Petroleum Systems of the Sacramento Basin and Adjacent Area, California

Magoon, Leslie B.¹, Allegra Hosford Scheirer², Paul G. Lillis³ (1) U.S. Geological Survey, Menlo Park, CA (2) U.S. Geological Survey, Menlo Park, (3) U.S. Geological Survey, Denver, CO

The Sacramento basin and adjacent area contains oil and gas fields and surface seeps that represent four natural gas systems and two oil systems. The four gas systems were identified and mapped on the basis of geology and stable carbon isotopic composition of methane. Two of the gas systems are commercially insignificant. These include a one-field microbial gas system, the Tracy field (17 BCFG) whose composition averages -61.3 per mil.
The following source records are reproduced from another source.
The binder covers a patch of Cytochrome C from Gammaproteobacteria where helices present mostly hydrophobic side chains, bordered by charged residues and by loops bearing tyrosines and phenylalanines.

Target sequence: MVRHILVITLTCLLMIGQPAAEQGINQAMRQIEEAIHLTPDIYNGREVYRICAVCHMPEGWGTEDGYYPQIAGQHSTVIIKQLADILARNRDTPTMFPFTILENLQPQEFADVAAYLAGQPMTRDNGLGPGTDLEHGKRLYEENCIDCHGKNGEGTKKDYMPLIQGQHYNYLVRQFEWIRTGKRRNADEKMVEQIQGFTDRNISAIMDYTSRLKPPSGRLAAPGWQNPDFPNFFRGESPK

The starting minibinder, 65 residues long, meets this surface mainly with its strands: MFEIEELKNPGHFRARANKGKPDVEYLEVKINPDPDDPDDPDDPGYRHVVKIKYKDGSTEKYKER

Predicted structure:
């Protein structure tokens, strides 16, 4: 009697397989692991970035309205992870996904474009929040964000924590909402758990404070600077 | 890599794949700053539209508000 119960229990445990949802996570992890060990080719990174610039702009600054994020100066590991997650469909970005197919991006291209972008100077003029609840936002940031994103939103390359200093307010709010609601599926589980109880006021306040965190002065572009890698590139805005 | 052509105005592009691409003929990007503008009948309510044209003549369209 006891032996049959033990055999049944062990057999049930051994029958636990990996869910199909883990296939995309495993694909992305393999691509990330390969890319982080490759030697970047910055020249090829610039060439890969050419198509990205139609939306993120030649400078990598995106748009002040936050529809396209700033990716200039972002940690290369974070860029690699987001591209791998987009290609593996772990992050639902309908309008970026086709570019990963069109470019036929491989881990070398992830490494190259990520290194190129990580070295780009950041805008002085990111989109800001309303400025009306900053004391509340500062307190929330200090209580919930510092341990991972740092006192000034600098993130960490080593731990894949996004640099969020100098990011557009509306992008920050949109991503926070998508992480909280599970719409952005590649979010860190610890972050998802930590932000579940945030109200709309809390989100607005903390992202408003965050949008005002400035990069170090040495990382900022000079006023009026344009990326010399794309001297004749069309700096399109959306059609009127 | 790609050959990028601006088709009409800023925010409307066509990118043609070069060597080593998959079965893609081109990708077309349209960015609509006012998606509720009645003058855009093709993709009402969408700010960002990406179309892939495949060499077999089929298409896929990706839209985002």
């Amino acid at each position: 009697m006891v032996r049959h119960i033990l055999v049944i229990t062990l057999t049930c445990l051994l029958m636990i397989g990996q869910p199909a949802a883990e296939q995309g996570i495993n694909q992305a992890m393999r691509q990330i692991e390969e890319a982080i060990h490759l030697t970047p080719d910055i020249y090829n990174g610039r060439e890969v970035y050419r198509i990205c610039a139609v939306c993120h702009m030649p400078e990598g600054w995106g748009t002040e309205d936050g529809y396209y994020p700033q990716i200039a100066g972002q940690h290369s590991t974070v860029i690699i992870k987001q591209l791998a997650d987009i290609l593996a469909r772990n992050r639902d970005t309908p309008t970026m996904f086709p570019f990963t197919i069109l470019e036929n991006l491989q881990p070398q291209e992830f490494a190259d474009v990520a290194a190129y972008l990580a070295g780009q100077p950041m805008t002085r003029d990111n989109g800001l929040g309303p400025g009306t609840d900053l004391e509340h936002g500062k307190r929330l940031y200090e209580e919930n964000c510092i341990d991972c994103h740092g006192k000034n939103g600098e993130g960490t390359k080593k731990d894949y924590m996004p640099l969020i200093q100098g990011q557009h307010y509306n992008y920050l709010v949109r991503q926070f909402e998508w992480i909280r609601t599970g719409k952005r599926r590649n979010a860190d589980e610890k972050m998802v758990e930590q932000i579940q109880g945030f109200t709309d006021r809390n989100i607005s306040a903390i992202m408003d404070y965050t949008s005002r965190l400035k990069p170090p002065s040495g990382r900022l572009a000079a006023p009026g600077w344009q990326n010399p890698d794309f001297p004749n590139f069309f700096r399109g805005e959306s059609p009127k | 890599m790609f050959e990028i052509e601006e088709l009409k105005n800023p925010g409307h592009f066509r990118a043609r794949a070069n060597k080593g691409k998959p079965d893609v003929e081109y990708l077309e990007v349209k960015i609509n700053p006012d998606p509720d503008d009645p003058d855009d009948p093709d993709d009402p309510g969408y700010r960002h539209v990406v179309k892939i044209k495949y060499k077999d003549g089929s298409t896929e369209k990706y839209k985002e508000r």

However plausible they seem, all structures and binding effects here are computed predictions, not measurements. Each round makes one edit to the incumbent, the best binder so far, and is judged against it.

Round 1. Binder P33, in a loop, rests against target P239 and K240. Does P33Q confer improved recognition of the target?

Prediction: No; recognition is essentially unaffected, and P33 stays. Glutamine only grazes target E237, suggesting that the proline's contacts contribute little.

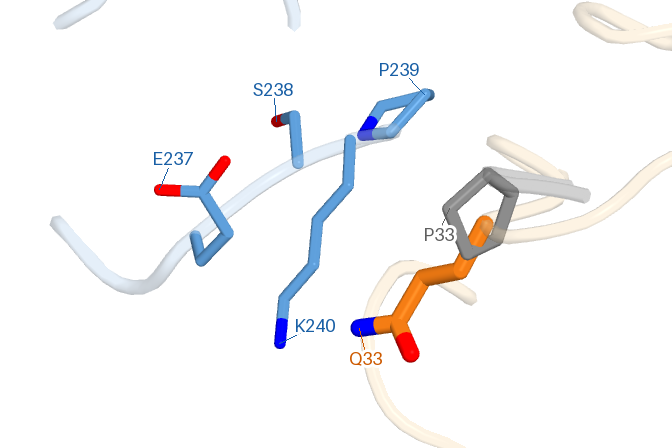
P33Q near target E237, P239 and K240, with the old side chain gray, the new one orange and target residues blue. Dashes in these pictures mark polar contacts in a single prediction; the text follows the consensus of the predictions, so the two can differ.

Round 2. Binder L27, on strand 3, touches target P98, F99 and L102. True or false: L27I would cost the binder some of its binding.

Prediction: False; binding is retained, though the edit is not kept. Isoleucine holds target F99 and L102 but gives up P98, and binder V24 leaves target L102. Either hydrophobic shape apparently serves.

The Franciscan Complex gas system includes four small gas fields – Freeport (3 BCFG), Poppy Ridge (0.02 BCFG), Robbins (31 BCFG), and Nicolaus – in which the gas has a range of isotopic compositions from -22.3 to -15.2 per mil and is presumed to be derived from Franciscan metasediments. The remainder of the gas seeps and fields in the Sacramento Valley constitute the two commercially significant thermogenic gas systems which are stratigraphically separated by the Sacramento shale. The Dobbins-Forbes(?) gas system (2,169 BCFG) below the Sacramento shale includes nitrogen and methane with ?13C methane values of -28 +/-5 per mil, and the Winters-Domengine(?) gas system (6,890 BCFG) above the Sacramento shale contains nitrogen and ?13C methane of -40 +/- 5 per mil and condensate with a ?13C of saturated hydrocarbons of -26.3 +/-0.5 per mil.

Both oil systems were identified on the basis of stable carbon isotope geochemistry of oil samples. One system includes the black oil in the Brentwood, Livermore and other gas fields which is derived from the Eocene Nortonville shale in the vicinity of Mount Diablo. Numerous black oil samples from seeps and accumulations from the Bunker gas field on the south to the Culver Ranch seep on the north are all derived from an Upper Cretaceous source rock in the Coast Range. Though small, these oil systems represent exploration potential.